Nguyen Vu Hung writes:

 > GNU project is a thing that stands in between. For persons who
 > doesn't work on the kernels, there will be no different because we
 > can use the same tools under BSD and Linux that GNU provides.

Er, no.  As long as we're talking about culture, it's important to
note that the BSD developers maintained completely separate trees of
the development toolchain as well as libc.  They were forced to use
GNU tools as the BSD people were unable to cherry-pick from GNU trees
and maintain their freedom, while GPL-licensed tools are full of BSD
code, and ended up better because they could use the best modules from
both worlds.

Many BSDers are still disgruntled, or may be a better word is
disheartened, about that, as they believe that GNU tools are in
general bloated overfeatured messes and are shocked (SHOCKED, I tell
you) at the relative success of GNU/Linux.  However, that is the goal
of BSD (may the best project win), whereas GNU will happily shoot off
its own feet with poorly chosen tools whose developers espouse
politically correct views (cf Stallman's Choice of infrastructure --
Bazaar for VCS and debbugs for tracker -- for Emacs).

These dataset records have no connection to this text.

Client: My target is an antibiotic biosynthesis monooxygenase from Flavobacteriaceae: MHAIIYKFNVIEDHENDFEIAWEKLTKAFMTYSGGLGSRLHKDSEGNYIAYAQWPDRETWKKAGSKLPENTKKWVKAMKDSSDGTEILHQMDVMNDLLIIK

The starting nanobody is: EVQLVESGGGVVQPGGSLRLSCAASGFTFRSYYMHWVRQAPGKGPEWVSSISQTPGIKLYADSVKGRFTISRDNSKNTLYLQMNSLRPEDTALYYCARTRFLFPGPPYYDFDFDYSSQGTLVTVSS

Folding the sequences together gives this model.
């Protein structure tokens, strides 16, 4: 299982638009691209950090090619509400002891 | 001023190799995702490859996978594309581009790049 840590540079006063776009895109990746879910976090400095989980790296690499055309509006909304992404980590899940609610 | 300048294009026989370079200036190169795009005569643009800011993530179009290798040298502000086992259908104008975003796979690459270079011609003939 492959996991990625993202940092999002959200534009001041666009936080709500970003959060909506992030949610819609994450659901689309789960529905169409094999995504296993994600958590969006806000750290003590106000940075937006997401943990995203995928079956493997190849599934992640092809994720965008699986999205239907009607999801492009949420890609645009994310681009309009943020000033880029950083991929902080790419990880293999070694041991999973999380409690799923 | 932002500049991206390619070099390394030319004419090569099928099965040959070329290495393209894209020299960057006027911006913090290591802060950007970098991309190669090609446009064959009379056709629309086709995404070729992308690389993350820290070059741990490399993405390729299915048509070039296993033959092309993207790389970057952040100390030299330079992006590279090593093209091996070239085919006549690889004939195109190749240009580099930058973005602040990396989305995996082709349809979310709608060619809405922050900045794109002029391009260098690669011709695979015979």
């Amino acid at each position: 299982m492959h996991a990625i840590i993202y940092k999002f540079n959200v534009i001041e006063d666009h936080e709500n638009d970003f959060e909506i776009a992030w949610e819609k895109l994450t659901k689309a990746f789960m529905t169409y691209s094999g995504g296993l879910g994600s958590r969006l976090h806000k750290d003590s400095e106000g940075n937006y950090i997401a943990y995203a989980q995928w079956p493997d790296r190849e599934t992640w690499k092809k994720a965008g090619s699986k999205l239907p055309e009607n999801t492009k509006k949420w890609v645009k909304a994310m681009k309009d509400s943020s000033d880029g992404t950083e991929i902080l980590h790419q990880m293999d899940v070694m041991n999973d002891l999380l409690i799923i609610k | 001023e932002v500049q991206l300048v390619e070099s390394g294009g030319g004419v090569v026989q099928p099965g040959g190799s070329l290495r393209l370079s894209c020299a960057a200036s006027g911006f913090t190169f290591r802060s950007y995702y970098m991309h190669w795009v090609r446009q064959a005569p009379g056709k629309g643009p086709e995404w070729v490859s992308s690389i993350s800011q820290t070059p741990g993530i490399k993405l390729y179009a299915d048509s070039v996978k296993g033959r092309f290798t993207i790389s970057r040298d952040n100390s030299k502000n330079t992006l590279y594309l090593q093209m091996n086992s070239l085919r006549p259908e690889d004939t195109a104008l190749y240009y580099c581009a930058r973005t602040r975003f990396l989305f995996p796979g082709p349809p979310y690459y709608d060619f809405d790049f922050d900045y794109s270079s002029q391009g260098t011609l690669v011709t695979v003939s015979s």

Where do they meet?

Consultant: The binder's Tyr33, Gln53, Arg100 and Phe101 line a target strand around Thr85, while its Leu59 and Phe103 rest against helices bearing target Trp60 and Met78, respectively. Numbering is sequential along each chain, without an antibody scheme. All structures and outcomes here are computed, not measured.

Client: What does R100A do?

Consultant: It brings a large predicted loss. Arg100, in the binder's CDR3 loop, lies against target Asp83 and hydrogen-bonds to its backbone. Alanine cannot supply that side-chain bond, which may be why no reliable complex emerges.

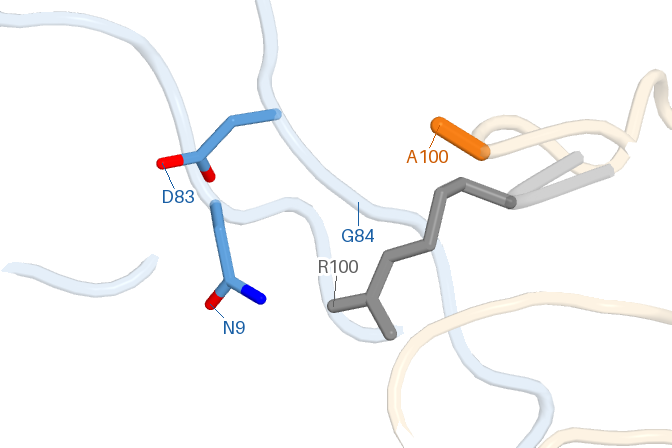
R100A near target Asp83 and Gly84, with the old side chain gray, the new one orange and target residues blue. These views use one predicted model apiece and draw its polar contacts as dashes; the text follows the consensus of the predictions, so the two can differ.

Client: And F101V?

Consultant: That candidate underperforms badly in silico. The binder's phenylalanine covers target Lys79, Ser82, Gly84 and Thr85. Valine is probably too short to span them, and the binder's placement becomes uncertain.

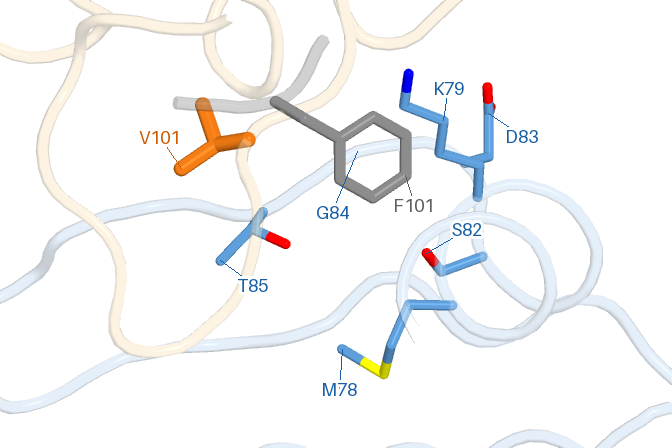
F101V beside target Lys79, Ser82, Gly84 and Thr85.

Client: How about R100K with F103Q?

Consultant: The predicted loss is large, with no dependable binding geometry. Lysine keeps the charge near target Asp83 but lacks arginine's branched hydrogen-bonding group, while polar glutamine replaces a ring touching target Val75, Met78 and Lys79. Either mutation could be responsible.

My own opinion is not so much that GNU/Linux had better tools, but
that it provided a better environment for those who like bright shiny
things, as Linus's dictatorial development style made the Linux kernel
much more agile, and he was more open to destabilitizing features,
more willing to delegate decision-making power to lieutenants, versus
the relatively conservative *BSD cabals.  But once the balance of
features shifted to GNU, the GPL made it hard for BSD to catch up.